The good news for Clinton is that like Santorum vs. Romney, Sanders is unlikely to assemble a diverse enough coalition to actually defeat her. He will probably just make her nomination as difficult and unpleasant as possible, leading to a more drawn out process than originally envisioned.

Clinton will have to worry about losing Ohio to Sanders, just as Romney had to scramble to avoid losing it to Santorum. The Rust Belt will be tough, as will the caucus states where she was famously out-hustled by Obama in 2008. She will inevitably lose other contests. But unless Sanders starts appealing to minority voters, especially African-Americans, in much larger numbers than he has up until now, or the email investigation unambiguously places her in legal jeopardy, she will not lose the nomination.

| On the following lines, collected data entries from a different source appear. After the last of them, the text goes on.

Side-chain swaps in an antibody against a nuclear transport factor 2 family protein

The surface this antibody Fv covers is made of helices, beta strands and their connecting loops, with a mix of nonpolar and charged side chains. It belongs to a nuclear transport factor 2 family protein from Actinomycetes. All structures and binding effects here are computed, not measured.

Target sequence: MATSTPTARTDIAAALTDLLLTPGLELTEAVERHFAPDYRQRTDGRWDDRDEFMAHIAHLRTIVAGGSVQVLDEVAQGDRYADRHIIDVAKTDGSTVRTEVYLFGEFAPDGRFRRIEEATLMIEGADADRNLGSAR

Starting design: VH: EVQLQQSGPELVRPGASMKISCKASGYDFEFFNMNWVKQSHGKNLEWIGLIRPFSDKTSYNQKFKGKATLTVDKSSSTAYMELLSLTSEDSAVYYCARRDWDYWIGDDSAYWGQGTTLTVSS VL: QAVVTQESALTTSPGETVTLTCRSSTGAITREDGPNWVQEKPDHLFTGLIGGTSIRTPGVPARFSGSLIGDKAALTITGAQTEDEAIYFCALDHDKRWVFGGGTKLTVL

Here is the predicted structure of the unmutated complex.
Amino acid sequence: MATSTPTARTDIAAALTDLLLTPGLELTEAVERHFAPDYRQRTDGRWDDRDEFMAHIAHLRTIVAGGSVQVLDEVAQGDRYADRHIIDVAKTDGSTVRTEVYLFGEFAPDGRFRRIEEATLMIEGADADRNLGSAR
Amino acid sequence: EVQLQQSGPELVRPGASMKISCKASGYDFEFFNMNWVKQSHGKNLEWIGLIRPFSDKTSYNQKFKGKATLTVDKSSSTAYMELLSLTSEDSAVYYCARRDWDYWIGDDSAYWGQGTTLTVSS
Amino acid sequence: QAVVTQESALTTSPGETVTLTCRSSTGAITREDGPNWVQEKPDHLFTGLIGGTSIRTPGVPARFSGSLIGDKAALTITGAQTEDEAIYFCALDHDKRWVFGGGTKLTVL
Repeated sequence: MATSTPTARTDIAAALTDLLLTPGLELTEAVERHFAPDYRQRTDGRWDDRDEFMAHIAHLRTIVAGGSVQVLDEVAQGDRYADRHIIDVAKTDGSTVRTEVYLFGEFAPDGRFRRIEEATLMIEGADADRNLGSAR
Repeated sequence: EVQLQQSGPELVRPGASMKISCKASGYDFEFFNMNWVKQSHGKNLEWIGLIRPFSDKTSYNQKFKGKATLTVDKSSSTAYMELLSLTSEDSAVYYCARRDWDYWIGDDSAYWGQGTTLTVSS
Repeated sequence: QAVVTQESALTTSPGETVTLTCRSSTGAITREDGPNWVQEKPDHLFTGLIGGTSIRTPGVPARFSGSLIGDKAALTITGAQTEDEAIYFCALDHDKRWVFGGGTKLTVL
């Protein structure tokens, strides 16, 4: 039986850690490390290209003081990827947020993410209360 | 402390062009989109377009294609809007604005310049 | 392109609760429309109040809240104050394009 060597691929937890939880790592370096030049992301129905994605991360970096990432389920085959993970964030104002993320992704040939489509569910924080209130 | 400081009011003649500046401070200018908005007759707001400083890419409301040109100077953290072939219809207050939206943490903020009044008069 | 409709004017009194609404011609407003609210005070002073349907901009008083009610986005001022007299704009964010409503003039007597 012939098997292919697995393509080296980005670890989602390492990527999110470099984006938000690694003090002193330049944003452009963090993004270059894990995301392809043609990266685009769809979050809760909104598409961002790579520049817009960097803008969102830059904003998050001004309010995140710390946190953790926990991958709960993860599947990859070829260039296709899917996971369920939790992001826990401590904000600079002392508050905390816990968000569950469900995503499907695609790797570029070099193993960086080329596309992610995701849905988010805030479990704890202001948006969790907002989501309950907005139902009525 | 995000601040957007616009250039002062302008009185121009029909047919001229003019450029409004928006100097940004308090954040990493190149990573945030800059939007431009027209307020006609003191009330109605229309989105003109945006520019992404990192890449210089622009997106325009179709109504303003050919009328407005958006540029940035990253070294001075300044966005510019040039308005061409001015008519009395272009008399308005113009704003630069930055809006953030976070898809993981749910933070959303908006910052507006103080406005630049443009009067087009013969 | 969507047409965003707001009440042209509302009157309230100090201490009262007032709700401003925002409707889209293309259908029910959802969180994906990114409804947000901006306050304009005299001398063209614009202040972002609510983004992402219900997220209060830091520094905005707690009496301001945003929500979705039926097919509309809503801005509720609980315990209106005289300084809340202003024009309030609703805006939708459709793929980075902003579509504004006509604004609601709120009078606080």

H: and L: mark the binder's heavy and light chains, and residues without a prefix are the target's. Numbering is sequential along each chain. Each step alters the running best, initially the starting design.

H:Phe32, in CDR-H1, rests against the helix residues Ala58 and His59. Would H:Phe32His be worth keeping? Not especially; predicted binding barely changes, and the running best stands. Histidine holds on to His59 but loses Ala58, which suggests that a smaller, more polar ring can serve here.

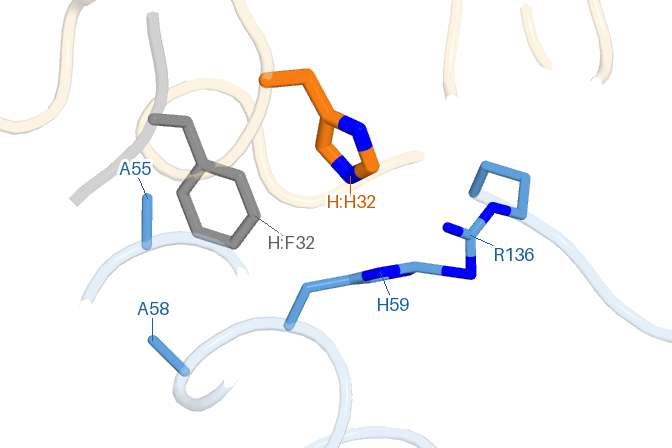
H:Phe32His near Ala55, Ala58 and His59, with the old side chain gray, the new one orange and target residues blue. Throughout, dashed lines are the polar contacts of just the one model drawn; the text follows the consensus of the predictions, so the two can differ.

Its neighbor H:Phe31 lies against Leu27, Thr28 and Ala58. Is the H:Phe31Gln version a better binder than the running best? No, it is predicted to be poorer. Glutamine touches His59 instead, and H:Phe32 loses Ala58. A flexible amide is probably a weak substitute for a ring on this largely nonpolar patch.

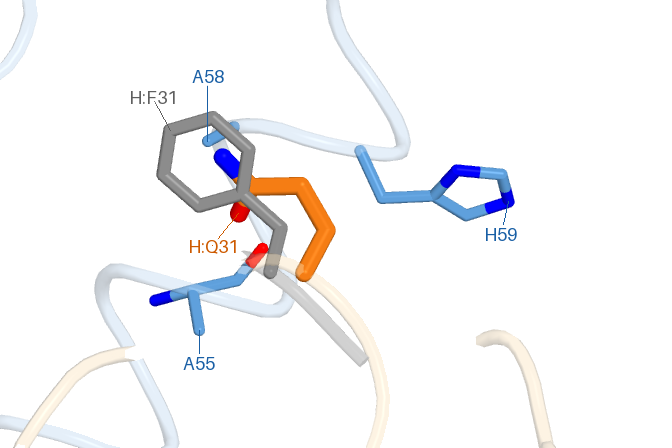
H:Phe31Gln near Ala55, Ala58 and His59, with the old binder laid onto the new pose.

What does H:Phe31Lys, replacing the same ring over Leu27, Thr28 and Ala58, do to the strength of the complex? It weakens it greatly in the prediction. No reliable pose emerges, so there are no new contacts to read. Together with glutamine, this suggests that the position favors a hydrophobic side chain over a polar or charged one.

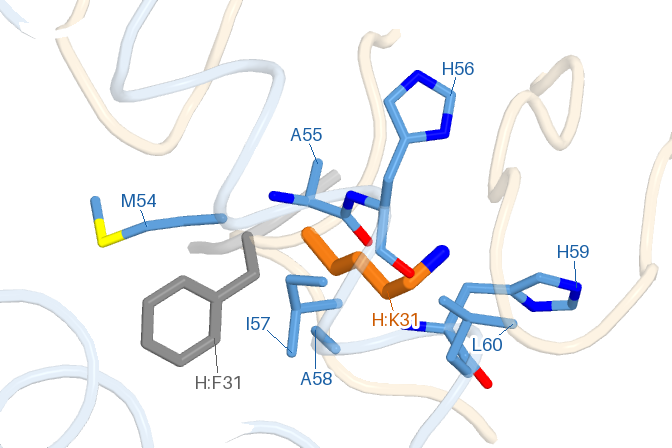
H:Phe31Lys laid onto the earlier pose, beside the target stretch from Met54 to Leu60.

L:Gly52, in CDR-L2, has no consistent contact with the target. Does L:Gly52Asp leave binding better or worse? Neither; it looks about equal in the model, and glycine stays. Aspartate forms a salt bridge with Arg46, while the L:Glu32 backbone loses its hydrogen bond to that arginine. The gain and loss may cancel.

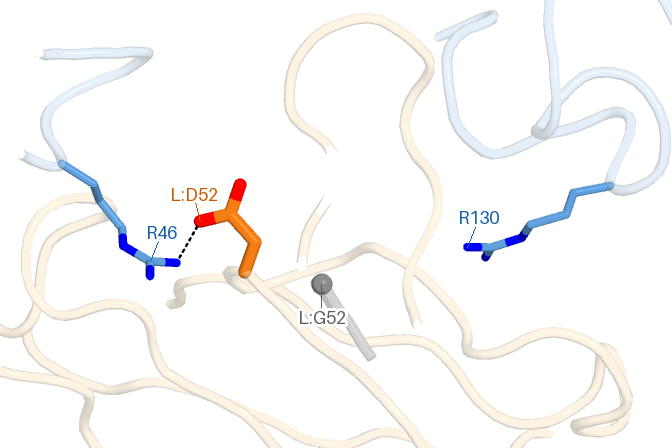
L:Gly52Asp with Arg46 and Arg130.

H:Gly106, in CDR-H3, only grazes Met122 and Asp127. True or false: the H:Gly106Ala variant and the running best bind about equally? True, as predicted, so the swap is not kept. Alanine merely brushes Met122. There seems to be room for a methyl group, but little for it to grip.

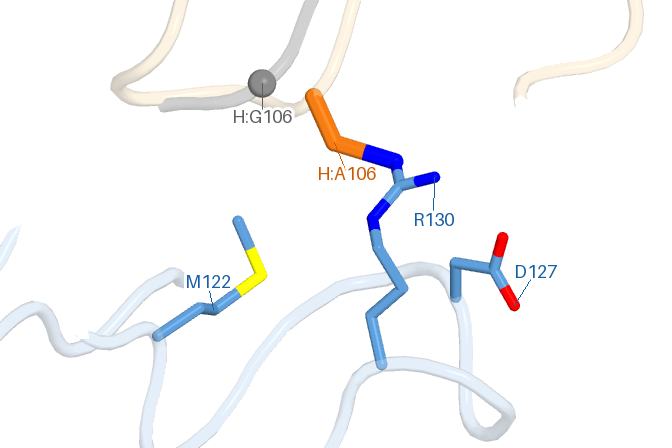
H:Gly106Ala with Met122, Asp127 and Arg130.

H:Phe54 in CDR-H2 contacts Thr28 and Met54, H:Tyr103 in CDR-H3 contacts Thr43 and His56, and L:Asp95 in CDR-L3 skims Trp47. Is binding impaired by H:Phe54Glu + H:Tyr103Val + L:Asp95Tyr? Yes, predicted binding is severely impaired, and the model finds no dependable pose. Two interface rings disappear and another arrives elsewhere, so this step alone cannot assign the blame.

Sanders’s following is more ardent than Santorum’s or even Clinton’s. But it is more limited than Clinton’s.

The Democratic establishment has a crisis of legitimacy, but it is nowhere near as advanced as the crisis afflicting its Republican counterpart. Clinton lost badly to an avowed socialist. Donald Trump won more votes than Jeb Bush, Marco Rubio and Chris Christie combined. Trump’s margin of victory over runner-up John Kasich is greater than any other candidate’s raw vote total.

So the Republican establishment is in the process of being overthrown while the Democrats’ “revolution” seems to still be in a much earlier phase.

For Clinton there are just two problems. The first is that this is her best case scenario. What if, like Obama’s 2008 Iowa triumph, Sanders’s New Hampshire win alters the Democrats’ sense of the possible and causes them to rethink her inevitability?

Could happen, yes. Likely to happen, no. But the alternative isn’t much more pleasant for her: Santorum’s improbable 2012 strength foretold Romney’s demise in the general election. So might Sanders be a comparable bearer of bad news for Clinton.